You have all of these comedians who has been in so many different films you know and love and you give them a screenplay that offers no comedic moments at all. The best character through the entire film who seems to be having a ball is Jason Sudekis. He has that charismatic energy that keeps the pacing afloat. With every time he’s onscreen he’s a joy to watch especially with the subplot he has, it takes an unexpected turn that resolves very similar to Batman V. Superman. Everybody else are working their ass off but have no idea what to do. Kate McKinnon, who single handedly saved Ghostbusters earlier this year has a country monotone voice with her delivery and her expressions coincides with it and she's giving it all she got with every sense of effort but the script gives her nothing really funny to say or anything to do and its really sad.
But the cardinal sin the film makes is its filmmaking and every rule it breaks. It does not follow the most basic lesson of filmmaking in the book: the rule of thirds. There are so many moments where a character stands but half other heads are cutoff in the camera. Its very hard to tell if it was was the projection or the movie but as you realize the projection fits the entire screen, you see its an ongoing flaw. Even sometimes their eyes are barely even hitting the screen. Not even Marlon Wayans would have a movie where his head is cut off the camera and he has a big ass forehead.

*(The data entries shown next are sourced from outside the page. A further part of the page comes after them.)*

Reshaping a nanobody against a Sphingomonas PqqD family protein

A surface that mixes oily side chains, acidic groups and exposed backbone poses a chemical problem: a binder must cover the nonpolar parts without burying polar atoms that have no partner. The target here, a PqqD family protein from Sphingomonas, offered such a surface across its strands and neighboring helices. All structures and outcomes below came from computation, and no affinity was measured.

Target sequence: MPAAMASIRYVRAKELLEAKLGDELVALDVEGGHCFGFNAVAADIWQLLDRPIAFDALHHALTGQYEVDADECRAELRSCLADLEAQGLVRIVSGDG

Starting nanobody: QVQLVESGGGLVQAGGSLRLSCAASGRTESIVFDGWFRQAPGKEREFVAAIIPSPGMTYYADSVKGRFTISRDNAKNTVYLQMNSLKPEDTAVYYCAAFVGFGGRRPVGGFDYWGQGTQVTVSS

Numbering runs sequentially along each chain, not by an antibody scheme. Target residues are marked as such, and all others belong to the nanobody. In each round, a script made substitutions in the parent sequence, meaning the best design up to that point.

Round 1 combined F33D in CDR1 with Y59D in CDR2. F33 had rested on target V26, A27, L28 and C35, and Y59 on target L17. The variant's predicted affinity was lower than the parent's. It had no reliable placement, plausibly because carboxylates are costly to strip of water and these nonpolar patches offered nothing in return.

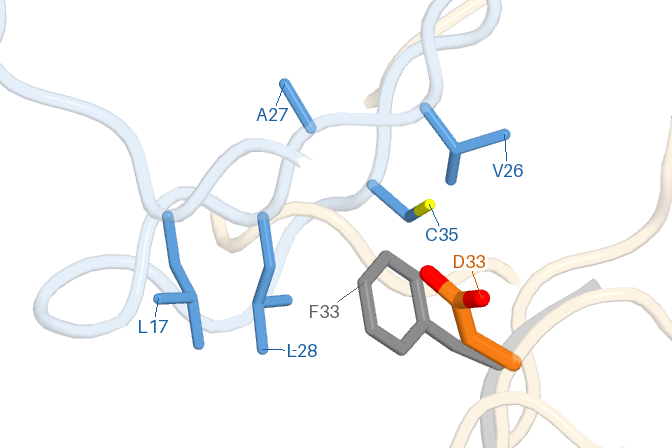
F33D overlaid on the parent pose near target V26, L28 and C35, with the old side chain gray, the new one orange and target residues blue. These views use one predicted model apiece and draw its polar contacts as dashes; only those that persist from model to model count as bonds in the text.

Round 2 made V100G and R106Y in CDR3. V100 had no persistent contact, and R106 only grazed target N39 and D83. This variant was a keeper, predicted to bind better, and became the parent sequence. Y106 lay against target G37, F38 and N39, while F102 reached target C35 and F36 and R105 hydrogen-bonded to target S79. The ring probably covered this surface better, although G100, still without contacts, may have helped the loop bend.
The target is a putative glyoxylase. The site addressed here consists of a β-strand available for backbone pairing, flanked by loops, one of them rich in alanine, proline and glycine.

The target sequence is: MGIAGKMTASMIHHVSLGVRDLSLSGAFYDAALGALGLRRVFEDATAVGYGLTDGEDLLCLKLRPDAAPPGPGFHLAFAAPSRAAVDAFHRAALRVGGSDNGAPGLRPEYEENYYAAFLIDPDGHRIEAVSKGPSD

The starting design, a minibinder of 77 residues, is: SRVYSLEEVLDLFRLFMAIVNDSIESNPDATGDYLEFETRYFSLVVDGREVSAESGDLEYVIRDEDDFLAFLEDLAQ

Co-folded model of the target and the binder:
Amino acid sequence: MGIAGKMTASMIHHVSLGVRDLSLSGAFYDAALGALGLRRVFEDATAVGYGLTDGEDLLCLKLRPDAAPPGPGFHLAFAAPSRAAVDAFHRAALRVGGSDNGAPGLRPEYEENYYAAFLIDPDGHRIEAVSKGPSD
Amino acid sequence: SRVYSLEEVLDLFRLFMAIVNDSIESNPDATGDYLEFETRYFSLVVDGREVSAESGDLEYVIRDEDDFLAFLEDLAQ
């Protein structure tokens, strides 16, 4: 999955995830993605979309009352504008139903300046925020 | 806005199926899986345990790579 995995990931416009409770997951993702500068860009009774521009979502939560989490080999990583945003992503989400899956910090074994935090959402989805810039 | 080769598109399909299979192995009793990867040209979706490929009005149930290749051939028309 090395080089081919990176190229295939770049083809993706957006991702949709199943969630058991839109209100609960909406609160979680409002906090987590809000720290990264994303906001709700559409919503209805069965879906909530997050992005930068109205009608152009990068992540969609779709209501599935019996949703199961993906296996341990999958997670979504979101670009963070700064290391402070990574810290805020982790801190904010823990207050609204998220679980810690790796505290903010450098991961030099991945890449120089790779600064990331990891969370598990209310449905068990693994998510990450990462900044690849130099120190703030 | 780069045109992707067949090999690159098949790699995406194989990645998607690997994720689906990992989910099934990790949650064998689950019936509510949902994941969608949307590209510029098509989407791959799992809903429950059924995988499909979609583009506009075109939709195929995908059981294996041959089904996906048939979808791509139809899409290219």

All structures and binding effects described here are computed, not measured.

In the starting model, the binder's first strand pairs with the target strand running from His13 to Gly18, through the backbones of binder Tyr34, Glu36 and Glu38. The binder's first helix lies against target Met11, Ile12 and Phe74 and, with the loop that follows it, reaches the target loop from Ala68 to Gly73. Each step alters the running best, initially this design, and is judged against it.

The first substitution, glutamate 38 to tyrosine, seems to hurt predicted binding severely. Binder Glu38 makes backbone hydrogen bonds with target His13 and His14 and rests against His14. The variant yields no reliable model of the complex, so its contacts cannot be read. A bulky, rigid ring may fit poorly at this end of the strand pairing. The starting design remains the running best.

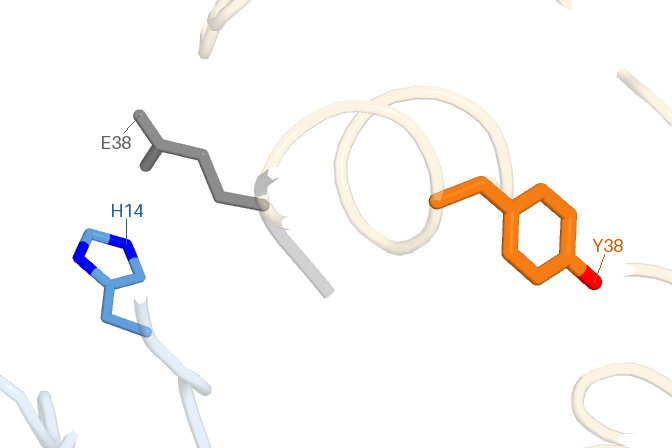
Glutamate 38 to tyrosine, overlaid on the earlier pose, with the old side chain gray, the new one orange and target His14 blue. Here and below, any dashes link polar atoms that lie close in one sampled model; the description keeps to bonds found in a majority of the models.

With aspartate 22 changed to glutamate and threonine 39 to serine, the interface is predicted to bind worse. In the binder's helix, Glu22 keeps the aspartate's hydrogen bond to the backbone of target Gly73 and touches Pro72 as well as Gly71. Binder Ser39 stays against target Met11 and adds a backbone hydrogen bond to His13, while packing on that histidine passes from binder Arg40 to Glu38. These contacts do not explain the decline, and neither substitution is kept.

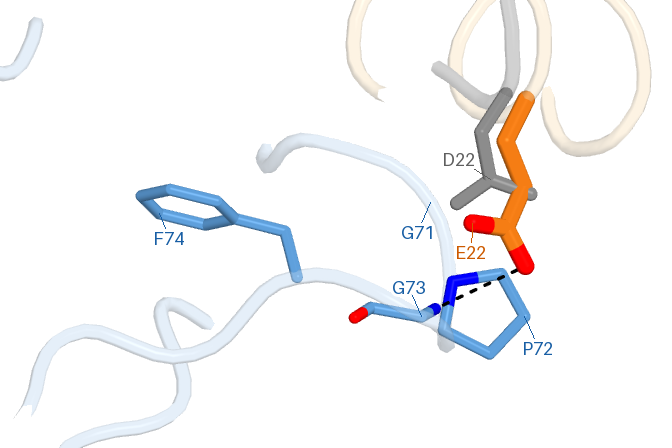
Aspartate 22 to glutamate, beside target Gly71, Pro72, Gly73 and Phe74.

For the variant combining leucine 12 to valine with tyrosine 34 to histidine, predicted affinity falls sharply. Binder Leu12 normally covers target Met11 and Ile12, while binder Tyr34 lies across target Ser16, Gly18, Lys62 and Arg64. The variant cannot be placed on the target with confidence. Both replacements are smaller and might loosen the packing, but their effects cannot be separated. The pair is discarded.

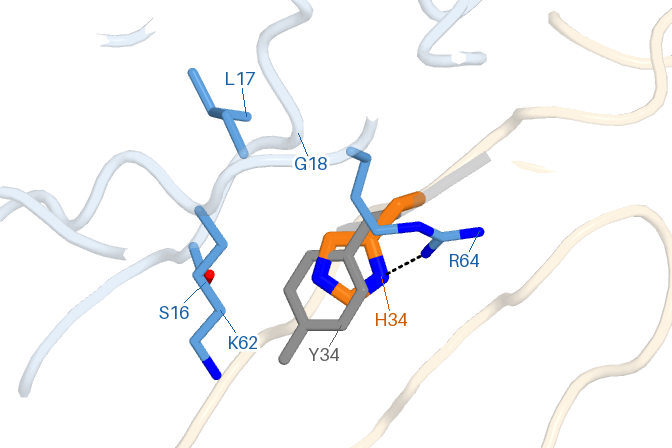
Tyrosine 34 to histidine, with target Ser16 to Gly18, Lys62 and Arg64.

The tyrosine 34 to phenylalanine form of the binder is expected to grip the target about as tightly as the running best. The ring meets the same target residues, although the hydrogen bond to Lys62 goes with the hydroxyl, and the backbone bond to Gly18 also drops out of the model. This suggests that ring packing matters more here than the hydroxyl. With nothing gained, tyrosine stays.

With all these flaws this film has I remembered this is from the director who is giving us a Nicktoons movie. Yes a movie where all your favorite Nickelodeon characters come together (hopefully similar to the game Nicktoons Unite). He’s going to be responsible for our childhood characters coming together to do God knows what. But after watching this, our childhood is fucked.
LAST STATEMENT: As much it boasts a talented cast and stays true to its source material, Masterminds is a painfully unfunny comedy that lacks every sense of wit, charm, and most of all competent filmmaking that should’ve stayed unreleased.
Rating: 0.5/5 | 16%
Super Scene: YOUR NAME IS MIKE MCKINNEY TOO?!